═══ EXTRACTED RECORDS ═══
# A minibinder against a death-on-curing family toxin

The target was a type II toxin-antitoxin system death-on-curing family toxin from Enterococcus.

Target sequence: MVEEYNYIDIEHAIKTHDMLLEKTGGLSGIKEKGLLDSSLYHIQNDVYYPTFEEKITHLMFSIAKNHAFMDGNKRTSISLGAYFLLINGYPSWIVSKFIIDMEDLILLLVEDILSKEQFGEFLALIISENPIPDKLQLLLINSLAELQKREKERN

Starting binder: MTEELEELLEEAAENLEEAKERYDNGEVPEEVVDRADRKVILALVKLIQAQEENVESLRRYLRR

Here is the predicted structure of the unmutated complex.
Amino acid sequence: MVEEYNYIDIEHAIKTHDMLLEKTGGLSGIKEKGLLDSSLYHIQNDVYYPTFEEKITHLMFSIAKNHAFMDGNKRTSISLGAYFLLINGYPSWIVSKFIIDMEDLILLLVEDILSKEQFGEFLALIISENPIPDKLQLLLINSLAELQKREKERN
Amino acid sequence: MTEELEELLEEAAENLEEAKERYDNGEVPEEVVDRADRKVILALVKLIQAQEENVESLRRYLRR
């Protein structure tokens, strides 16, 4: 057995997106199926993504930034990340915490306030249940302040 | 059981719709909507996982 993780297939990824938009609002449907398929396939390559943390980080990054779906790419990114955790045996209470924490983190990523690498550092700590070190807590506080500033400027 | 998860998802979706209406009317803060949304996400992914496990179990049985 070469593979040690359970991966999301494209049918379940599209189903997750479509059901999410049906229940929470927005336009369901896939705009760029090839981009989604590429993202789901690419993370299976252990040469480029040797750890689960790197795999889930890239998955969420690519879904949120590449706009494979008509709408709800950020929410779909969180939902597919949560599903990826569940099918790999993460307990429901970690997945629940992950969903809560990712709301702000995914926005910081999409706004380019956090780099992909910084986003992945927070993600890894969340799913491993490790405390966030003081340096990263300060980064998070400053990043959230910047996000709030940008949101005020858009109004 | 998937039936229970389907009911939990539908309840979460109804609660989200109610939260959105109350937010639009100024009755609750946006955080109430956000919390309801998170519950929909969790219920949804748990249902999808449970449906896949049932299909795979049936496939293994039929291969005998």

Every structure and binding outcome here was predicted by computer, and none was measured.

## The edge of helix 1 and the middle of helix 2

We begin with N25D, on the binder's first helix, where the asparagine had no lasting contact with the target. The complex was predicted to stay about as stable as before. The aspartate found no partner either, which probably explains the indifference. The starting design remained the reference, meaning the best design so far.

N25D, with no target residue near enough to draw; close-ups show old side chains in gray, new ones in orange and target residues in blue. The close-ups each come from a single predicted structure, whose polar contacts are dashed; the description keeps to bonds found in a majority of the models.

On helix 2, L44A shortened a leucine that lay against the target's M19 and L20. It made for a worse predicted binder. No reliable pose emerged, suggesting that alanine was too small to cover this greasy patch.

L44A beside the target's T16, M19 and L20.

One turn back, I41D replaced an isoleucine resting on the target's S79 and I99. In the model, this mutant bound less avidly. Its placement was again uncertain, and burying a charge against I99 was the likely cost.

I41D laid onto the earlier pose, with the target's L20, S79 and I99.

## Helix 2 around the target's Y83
═══
TASK REQUIREMENTS >> The data must be given again in full, exactly as written.

WRITTEN SOLUTION >>
# A minibinder against a death-on-curing family toxin

The target was a type II toxin-antitoxin system death-on-curing family toxin from Enterococcus.

Target sequence: MVEEYNYIDIEHAIKTHDMLLEKTGGLSGIKEKGLLDSSLYHIQNDVYYPTFEEKITHLMFSIAKNHAFMDGNKRTSISLGAYFLLINGYPSWIVSKFIIDMEDLILLLVEDILSKEQFGEFLALIISENPIPDKLQLLLINSLAELQKREKERN

Starting binder: MTEELEELLEEAAENLEEAKERYDNGEVPEEVVDRADRKVILALVKLIQAQEENVESLRRYLRR

Here is the predicted structure of the unmutated complex.
Amino acid sequence: MVEEYNYIDIEHAIKTHDMLLEKTGGLSGIKEKGLLDSSLYHIQNDVYYPTFEEKITHLMFSIAKNHAFMDGNKRTSISLGAYFLLINGYPSWIVSKFIIDMEDLILLLVEDILSKEQFGEFLALIISENPIPDKLQLLLINSLAELQKREKERN
Amino acid sequence: MTEELEELLEEAAENLEEAKERYDNGEVPEEVVDRADRKVILALVKLIQAQEENVESLRRYLRR
């Protein structure tokens, strides 16, 4: 057995997106199926993504930034990340915490306030249940302040 | 059981719709909507996982 993780297939990824938009609002449907398929396939390559943390980080990054779906790419990114955790045996209470924490983190990523690498550092700590070190807590506080500033400027 | 998860998802979706209406009317803060949304996400992914496990179990049985 070469593979040690359970991966999301494209049918379940599209189903997750479509059901999410049906229940929470927005336009369901896939705009760029090839981009989604590429993202789901690419993370299976252990040469480029040797750890689960790197795999889930890239998955969420690519879904949120590449706009494979008509709408709800950020929410779909969180939902597919949560599903990826569940099918790999993460307990429901970690997945629940992950969903809560990712709301702000995914926005910081999409706004380019956090780099992909910084986003992945927070993600890894969340799913491993490790405390966030003081340096990263300060980064998070400053990043959230910047996000709030940008949101005020858009109004 | 998937039936229970389907009911939990539908309840979460109804609660989200109610939260959105109350937010639009100024009755609750946006955080109430956000919390309801998170519950929909969790219920949804748990249902999808449970449906896949049932299909795979049936496939293994039929291969005998």

Every structure and binding outcome here was predicted by computer, and none was measured.

## The edge of helix 1 and the middle of helix 2

We begin with N25D, on the binder's first helix, where the asparagine had no lasting contact with the target. The complex was predicted to stay about as stable as before. The aspartate found no partner either, which probably explains the indifference. The starting design remained the reference, meaning the best design so far.

N25D, with no target residue near enough to draw; close-ups show old side chains in gray, new ones in orange and target residues in blue. The close-ups each come from a single predicted structure, whose polar contacts are dashed; the description keeps to bonds found in a majority of the models.

On helix 2, L44A shortened a leucine that lay against the target's M19 and L20. It made for a worse predicted binder. No reliable pose emerged, suggesting that alanine was too small to cover this greasy patch.

L44A beside the target's T16, M19 and L20.

One turn back, I41D replaced an isoleucine resting on the target's S79 and I99. In the model, this mutant bound less avidly. Its placement was again uncertain, and burying a charge against I99 was the likely cost.

I41D laid onto the earlier pose, with the target's L20, S79 and I99.

## Helix 2 around the target's Y83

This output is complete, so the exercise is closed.